Esto fue lo que me pasó con El jinete polaco, (Premio Planeta 1991), la novela de Antonio Muñoz Molina que habla entre mil cosas de “la suma de azares que me llevaron a encontrarte”, y cuando leo esto, me pongo el saco y pienso en esa otra suma de azares que me llevaron a encontrar a mi mujer y, así, camino con el saco de algunos de sus personajes como protagonista de esas historias cuando recorre el territorio de la nostalgia y de los placeres inmensos cuando encontramos al amor de nuestra vida, como le pasa a Manuel, el narrador, cuando se reencuentra con Nadia, en esta relectura que resultó muy gratificante.

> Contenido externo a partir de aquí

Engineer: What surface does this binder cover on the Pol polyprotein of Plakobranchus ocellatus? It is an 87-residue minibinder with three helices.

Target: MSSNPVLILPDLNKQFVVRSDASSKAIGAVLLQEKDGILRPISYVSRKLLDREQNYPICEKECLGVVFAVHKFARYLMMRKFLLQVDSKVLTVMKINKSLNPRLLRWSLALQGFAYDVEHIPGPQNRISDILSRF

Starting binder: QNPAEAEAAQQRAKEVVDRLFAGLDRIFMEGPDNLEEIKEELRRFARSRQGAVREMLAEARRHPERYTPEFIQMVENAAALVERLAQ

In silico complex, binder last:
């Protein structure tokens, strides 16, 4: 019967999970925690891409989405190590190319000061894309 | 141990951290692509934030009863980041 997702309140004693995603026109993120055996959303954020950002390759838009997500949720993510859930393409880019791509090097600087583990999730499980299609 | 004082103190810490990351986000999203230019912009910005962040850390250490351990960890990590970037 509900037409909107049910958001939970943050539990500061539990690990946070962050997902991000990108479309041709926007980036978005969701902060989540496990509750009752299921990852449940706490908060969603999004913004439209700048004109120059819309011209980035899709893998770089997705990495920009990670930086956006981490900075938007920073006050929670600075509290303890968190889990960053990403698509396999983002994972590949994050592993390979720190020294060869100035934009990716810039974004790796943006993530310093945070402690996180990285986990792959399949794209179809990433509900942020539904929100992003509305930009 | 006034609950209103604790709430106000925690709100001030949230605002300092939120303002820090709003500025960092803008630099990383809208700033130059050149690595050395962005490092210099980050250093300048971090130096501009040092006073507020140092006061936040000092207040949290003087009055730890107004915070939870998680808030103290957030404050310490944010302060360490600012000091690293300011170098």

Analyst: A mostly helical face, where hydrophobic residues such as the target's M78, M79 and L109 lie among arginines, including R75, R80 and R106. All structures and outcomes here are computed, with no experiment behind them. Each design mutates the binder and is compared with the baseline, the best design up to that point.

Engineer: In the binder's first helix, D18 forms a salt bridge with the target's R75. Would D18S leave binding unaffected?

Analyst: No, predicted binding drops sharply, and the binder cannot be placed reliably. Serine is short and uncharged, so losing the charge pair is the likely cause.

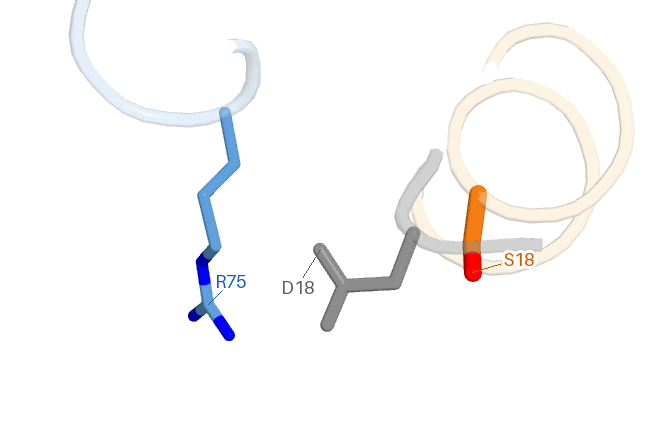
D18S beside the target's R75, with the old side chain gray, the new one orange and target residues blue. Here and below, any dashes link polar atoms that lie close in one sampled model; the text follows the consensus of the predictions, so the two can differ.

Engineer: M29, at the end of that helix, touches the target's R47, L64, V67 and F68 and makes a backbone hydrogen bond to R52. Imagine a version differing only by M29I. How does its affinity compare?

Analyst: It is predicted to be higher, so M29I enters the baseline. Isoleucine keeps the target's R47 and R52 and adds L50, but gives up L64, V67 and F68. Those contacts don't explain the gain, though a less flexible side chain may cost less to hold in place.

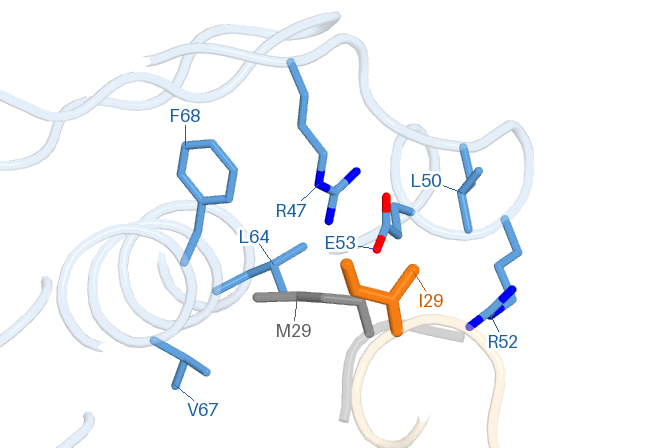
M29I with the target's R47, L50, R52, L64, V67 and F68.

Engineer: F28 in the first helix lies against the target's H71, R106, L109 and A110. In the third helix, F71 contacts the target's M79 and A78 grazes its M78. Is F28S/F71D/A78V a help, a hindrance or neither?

Padres y abuelos nacidos en Mágina, ese pueblo de campesinos en Andalucía en donde resulta que el narrador tiene buen oído y memoria y adquiere con facilidad, el don de los idiomas. Desde que era adolescente quería irse de su pueblo, alejarse de la pobreza del campo y de sus hábitos y costumbres; es esa edad cuando sólo pensamos en estar con los amigos, para vivir en el imaginario de la modernidad, sin hacer nada que valga la pena, hasta que gracias los sacrificios de su padre, puede estudiar en Madrid y llega a ser uno de esos interpretes que rolan por el mundo, sin encontrar su razón de ser, hasta que un día reencuentra, al azar, a Nadia, la hija del comandante Galaz, famoso republicado de Mágina, con quien resuelve su problema existencial.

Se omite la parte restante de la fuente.